BEGIN INFORMATION SHOWN

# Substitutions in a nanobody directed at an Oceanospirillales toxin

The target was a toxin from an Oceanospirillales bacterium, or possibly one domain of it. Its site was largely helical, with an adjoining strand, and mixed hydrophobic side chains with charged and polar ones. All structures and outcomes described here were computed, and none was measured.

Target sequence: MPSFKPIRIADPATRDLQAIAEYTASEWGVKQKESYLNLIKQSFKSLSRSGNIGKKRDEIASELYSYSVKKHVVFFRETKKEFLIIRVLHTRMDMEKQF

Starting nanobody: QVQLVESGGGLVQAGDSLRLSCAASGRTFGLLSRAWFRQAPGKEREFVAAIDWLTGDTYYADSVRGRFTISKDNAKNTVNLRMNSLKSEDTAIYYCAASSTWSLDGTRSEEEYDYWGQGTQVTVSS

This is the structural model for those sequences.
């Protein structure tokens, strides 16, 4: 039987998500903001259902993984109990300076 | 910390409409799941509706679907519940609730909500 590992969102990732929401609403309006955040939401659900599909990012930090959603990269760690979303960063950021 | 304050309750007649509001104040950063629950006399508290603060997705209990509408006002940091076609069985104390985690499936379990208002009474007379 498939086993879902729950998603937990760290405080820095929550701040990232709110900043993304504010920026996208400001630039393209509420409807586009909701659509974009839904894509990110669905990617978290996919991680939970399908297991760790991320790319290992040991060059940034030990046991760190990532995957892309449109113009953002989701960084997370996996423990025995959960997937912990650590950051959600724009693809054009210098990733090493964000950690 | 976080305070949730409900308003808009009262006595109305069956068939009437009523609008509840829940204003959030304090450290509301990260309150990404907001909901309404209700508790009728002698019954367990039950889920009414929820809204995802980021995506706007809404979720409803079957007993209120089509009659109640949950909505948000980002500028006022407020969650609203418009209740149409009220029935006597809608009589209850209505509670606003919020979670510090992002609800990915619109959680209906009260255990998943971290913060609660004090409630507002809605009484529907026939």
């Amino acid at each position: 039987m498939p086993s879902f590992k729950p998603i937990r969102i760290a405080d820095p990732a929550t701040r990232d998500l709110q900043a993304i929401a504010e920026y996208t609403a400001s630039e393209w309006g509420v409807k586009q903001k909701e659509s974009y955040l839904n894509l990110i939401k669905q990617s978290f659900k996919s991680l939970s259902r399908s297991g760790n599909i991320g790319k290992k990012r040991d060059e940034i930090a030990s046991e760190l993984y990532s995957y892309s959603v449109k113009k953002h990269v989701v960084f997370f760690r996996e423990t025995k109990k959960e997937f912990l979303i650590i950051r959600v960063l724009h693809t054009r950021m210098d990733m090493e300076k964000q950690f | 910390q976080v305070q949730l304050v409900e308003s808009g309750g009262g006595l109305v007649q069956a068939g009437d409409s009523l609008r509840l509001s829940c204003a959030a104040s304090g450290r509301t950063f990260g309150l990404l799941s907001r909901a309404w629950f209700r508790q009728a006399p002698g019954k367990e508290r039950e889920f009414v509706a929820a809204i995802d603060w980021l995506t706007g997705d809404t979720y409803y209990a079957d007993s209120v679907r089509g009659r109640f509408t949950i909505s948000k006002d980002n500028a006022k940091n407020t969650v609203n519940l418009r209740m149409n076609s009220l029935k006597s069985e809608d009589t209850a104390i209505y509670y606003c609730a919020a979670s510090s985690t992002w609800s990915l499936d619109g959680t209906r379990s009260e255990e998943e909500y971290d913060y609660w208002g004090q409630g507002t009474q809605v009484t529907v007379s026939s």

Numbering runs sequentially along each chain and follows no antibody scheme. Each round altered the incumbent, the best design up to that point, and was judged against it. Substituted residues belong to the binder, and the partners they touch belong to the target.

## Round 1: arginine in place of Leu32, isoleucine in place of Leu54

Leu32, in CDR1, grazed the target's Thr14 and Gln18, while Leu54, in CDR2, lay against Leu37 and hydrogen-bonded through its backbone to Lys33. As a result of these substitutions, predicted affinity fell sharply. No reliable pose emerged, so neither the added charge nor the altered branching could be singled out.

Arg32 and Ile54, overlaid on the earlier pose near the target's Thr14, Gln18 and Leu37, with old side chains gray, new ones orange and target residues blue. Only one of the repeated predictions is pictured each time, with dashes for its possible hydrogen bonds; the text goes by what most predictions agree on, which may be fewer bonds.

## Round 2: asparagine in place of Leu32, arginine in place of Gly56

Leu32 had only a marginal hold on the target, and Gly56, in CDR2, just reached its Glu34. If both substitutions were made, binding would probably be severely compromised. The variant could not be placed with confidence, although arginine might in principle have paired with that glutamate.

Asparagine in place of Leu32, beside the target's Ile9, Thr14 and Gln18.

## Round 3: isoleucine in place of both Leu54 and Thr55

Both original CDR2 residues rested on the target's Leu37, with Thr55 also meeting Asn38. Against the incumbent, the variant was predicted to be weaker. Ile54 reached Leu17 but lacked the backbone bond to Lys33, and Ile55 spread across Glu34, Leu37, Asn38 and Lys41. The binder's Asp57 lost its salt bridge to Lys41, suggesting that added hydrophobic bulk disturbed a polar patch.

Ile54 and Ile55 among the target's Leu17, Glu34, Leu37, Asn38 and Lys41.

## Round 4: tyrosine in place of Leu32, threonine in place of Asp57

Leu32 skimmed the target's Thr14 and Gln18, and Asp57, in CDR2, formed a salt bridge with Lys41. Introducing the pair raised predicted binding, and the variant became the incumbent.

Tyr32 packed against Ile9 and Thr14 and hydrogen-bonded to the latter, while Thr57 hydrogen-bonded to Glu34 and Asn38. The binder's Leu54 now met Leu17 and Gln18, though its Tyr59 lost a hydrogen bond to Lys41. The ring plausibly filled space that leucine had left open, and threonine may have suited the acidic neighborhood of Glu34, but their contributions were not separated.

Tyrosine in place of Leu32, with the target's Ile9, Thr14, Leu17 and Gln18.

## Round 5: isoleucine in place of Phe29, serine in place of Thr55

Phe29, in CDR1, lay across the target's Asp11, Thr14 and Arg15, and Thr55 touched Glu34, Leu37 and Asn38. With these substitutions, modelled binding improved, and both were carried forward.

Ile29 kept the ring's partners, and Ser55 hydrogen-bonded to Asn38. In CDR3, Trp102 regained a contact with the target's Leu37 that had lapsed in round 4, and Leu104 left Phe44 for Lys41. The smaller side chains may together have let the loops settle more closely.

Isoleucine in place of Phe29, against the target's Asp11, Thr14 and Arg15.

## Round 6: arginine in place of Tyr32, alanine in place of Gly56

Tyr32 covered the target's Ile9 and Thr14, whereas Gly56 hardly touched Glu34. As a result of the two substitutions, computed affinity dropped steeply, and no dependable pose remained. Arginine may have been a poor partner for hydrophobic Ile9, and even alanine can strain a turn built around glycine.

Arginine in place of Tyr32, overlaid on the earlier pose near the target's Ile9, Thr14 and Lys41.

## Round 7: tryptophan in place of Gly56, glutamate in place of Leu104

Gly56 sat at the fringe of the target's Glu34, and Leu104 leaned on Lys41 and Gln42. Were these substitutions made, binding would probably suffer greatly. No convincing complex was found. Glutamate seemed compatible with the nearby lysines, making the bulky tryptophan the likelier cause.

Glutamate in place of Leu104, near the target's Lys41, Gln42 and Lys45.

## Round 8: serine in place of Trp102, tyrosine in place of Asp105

END INFORMATION SHOWN

- YOUR GOAL
Show me each line of the listing above with "threonine" in it.

- RESPONSE BELOW
## Round 4: tyrosine in place of Leu32, threonine in place of Asp57
Tyr32 packed against Ile9 and Thr14 and hydrogen-bonded to the latter, while Thr57 hydrogen-bonded to Glu34 and Asn38. The binder's Leu54 now met Leu17 and Gln18, though its Tyr59 lost a hydrogen bond to Lys41. The ring plausibly filled space that leucine had left open, and threonine may have suited the acidic neighborhood of Glu34, but their contributions were not separated.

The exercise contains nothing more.